PROBLEM DETAILS:
Copy out the data word for word. The images are not part of the copy.

Top of PROVIDED RECORDS

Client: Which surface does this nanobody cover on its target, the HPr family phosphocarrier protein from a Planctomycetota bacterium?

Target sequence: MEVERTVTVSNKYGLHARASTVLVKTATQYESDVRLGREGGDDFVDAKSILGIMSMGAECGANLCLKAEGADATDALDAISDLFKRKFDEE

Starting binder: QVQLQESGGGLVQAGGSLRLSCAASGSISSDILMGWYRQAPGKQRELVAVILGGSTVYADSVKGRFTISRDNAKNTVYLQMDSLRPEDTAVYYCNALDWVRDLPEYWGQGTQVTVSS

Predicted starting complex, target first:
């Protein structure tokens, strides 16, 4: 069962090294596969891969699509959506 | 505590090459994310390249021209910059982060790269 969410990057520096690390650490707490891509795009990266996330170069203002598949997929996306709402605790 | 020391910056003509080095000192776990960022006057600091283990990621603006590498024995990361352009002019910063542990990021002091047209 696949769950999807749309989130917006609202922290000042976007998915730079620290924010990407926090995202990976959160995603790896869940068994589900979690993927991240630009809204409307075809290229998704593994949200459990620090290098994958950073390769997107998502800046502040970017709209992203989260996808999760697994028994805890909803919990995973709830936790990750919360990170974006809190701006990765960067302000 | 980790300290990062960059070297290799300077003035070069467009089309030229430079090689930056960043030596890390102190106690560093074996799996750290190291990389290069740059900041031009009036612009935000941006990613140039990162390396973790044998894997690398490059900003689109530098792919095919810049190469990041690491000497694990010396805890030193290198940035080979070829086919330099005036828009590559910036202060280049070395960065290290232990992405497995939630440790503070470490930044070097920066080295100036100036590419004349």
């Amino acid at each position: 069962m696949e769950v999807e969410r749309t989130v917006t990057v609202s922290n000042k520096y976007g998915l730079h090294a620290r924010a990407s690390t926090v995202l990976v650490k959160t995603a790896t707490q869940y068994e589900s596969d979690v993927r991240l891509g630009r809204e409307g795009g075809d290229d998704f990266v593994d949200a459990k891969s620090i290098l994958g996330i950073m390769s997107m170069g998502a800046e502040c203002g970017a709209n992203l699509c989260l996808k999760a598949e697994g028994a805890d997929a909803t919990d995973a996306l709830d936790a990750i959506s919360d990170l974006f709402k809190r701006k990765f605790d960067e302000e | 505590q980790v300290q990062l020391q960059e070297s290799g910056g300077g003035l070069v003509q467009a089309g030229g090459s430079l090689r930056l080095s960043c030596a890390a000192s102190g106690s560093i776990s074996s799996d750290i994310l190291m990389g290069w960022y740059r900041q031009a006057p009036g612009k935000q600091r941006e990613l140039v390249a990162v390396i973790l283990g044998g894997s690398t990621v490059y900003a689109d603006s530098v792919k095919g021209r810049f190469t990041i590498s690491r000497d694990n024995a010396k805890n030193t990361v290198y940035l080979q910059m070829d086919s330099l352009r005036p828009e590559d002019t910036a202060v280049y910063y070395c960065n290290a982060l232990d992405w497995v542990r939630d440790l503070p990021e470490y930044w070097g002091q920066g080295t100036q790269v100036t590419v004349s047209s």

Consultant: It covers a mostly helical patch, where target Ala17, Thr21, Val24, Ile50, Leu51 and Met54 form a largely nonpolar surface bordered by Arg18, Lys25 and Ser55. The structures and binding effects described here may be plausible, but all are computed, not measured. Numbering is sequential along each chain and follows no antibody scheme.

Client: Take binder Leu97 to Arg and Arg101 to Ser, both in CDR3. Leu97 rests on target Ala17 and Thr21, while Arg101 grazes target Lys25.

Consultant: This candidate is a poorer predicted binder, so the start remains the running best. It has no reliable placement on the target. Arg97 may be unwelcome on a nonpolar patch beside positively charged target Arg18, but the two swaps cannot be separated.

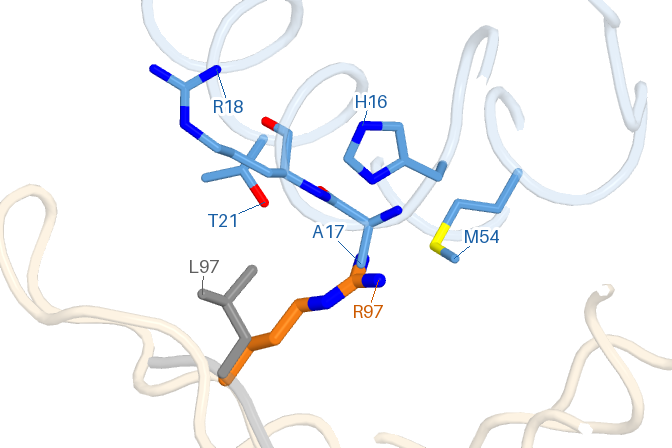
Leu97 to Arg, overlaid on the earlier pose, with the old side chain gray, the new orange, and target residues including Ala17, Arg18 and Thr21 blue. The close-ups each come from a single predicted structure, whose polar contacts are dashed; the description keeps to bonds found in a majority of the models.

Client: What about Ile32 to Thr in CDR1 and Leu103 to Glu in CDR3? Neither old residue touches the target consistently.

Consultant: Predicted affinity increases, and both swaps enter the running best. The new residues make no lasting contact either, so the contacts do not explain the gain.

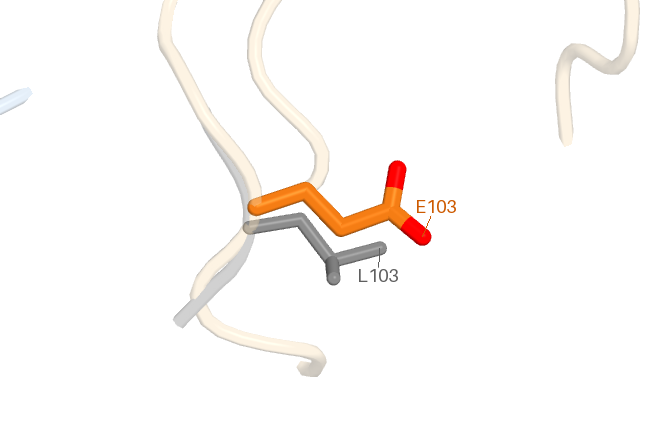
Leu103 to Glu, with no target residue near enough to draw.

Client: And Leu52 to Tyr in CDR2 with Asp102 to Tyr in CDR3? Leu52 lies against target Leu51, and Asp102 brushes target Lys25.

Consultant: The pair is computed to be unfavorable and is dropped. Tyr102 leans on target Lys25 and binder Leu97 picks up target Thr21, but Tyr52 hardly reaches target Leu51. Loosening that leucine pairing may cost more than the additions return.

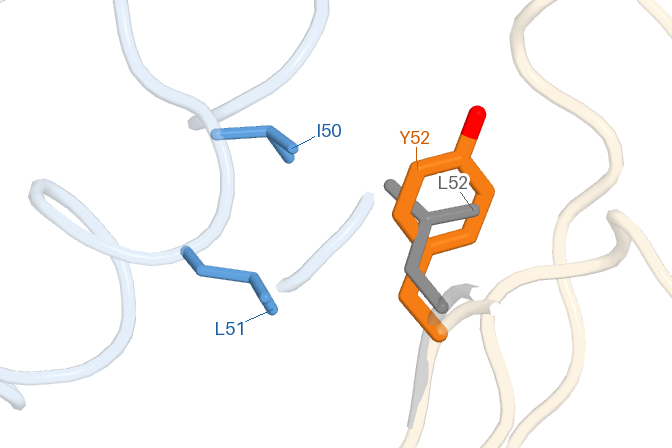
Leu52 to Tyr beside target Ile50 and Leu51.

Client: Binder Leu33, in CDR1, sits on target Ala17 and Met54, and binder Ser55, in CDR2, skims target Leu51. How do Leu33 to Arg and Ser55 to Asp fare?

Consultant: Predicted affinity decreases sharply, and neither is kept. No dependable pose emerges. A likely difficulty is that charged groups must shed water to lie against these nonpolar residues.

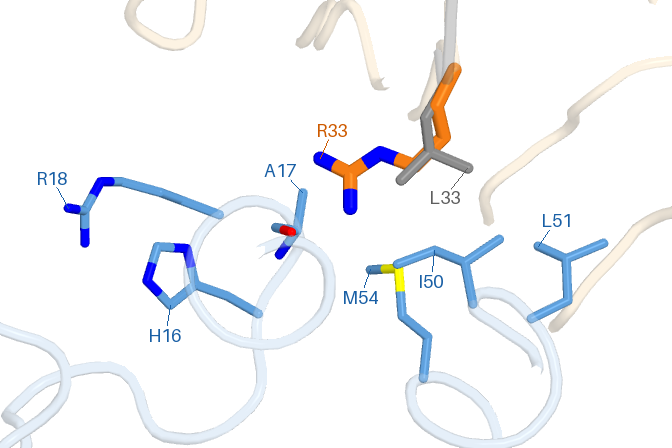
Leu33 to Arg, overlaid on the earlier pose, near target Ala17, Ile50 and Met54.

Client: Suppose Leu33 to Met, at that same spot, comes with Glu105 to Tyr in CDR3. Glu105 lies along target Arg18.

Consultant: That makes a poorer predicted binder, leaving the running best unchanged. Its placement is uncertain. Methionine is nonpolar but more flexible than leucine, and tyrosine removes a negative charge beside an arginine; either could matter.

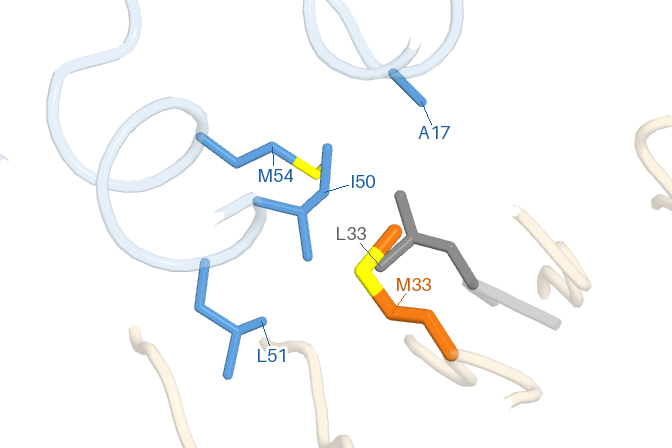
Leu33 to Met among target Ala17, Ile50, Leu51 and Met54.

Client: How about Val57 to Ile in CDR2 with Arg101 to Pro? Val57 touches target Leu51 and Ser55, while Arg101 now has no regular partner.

Bottom of PROVIDED RECORDS

RESULT FOR THIS EXERCISE:
Client: Which surface does this nanobody cover on its target, the HPr family phosphocarrier protein from a Planctomycetota bacterium?

Target sequence: MEVERTVTVSNKYGLHARASTVLVKTATQYESDVRLGREGGDDFVDAKSILGIMSMGAECGANLCLKAEGADATDALDAISDLFKRKFDEE

Starting binder: QVQLQESGGGLVQAGGSLRLSCAASGSISSDILMGWYRQAPGKQRELVAVILGGSTVYADSVKGRFTISRDNAKNTVYLQMDSLRPEDTAVYYCNALDWVRDLPEYWGQGTQVTVSS

Predicted starting complex, target first:
């Protein structure tokens, strides 16, 4: 069962090294596969891969699509959506 | 505590090459994310390249021209910059982060790269 969410990057520096690390650490707490891509795009990266996330170069203002598949997929996306709402605790 | 020391910056003509080095000192776990960022006057600091283990990621603006590498024995990361352009002019910063542990990021002091047209 696949769950999807749309989130917006609202922290000042976007998915730079620290924010990407926090995202990976959160995603790896869940068994589900979690993927991240630009809204409307075809290229998704593994949200459990620090290098994958950073390769997107998502800046502040970017709209992203989260996808999760697994028994805890909803919990995973709830936790990750919360990170974006809190701006990765960067302000 | 980790300290990062960059070297290799300077003035070069467009089309030229430079090689930056960043030596890390102190106690560093074996799996750290190291990389290069740059900041031009009036612009935000941006990613140039990162390396973790044998894997690398490059900003689109530098792919095919810049190469990041690491000497694990010396805890030193290198940035080979070829086919330099005036828009590559910036202060280049070395960065290290232990992405497995939630440790503070470490930044070097920066080295100036100036590419004349």
């Amino acid at each position: 069962m696949e769950v999807e969410r749309t989130v917006t990057v609202s922290n000042k520096y976007g998915l730079h090294a620290r924010a990407s690390t926090v995202l990976v650490k959160t995603a790896t707490q869940y068994e589900s596969d979690v993927r991240l891509g630009r809204e409307g795009g075809d290229d998704f990266v593994d949200a459990k891969s620090i290098l994958g996330i950073m390769s997107m170069g998502a800046e502040c203002g970017a709209n992203l699509c989260l996808k999760a598949e697994g028994a805890d997929a909803t919990d995973a996306l709830d936790a990750i959506s919360d990170l974006f709402k809190r701006k990765f605790d960067e302000e | 505590q980790v300290q990062l020391q960059e070297s290799g910056g300077g003035l070069v003509q467009a089309g030229g090459s430079l090689r930056l080095s960043c030596a890390a000192s102190g106690s560093i776990s074996s799996d750290i994310l190291m990389g290069w960022y740059r900041q031009a006057p009036g612009k935000q600091r941006e990613l140039v390249a990162v390396i973790l283990g044998g894997s690398t990621v490059y900003a689109d603006s530098v792919k095919g021209r810049f190469t990041i590498s690491r000497d694990n024995a010396k805890n030193t990361v290198y940035l080979q910059m070829d086919s330099l352009r005036p828009e590559d002019t910036a202060v280049y910063y070395c960065n290290a982060l232990d992405w497995v542990r939630d440790l503070p990021e470490y930044w070097g002091q920066g080295t100036q790269v100036t590419v004349s047209s």

Consultant: It covers a mostly helical patch, where target Ala17, Thr21, Val24, Ile50, Leu51 and Met54 form a largely nonpolar surface bordered by Arg18, Lys25 and Ser55. The structures and binding effects described here may be plausible, but all are computed, not measured. Numbering is sequential along each chain and follows no antibody scheme.

Client: Take binder Leu97 to Arg and Arg101 to Ser, both in CDR3. Leu97 rests on target Ala17 and Thr21, while Arg101 grazes target Lys25.

Consultant: This candidate is a poorer predicted binder, so the start remains the running best. It has no reliable placement on the target. Arg97 may be unwelcome on a nonpolar patch beside positively charged target Arg18, but the two swaps cannot be separated.

Leu97 to Arg, overlaid on the earlier pose, with the old side chain gray, the new orange, and target residues including Ala17, Arg18 and Thr21 blue. The close-ups each come from a single predicted structure, whose polar contacts are dashed; the description keeps to bonds found in a majority of the models.

Client: What about Ile32 to Thr in CDR1 and Leu103 to Glu in CDR3? Neither old residue touches the target consistently.

Consultant: Predicted affinity increases, and both swaps enter the running best. The new residues make no lasting contact either, so the contacts do not explain the gain.

Leu103 to Glu, with no target residue near enough to draw.

Client: And Leu52 to Tyr in CDR2 with Asp102 to Tyr in CDR3? Leu52 lies against target Leu51, and Asp102 brushes target Lys25.

Consultant: The pair is computed to be unfavorable and is dropped. Tyr102 leans on target Lys25 and binder Leu97 picks up target Thr21, but Tyr52 hardly reaches target Leu51. Loosening that leucine pairing may cost more than the additions return.

Leu52 to Tyr beside target Ile50 and Leu51.

Client: Binder Leu33, in CDR1, sits on target Ala17 and Met54, and binder Ser55, in CDR2, skims target Leu51. How do Leu33 to Arg and Ser55 to Asp fare?

Consultant: Predicted affinity decreases sharply, and neither is kept. No dependable pose emerges. A likely difficulty is that charged groups must shed water to lie against these nonpolar residues.

Leu33 to Arg, overlaid on the earlier pose, near target Ala17, Ile50 and Met54.

Client: Suppose Leu33 to Met, at that same spot, comes with Glu105 to Tyr in CDR3. Glu105 lies along target Arg18.

Consultant: That makes a poorer predicted binder, leaving the running best unchanged. Its placement is uncertain. Methionine is nonpolar but more flexible than leucine, and tyrosine removes a negative charge beside an arginine; either could matter.

Leu33 to Met among target Ala17, Ile50, Leu51 and Met54.

Client: How about Val57 to Ile in CDR2 with Arg101 to Pro? Val57 touches target Leu51 and Ser55, while Arg101 now has no regular partner.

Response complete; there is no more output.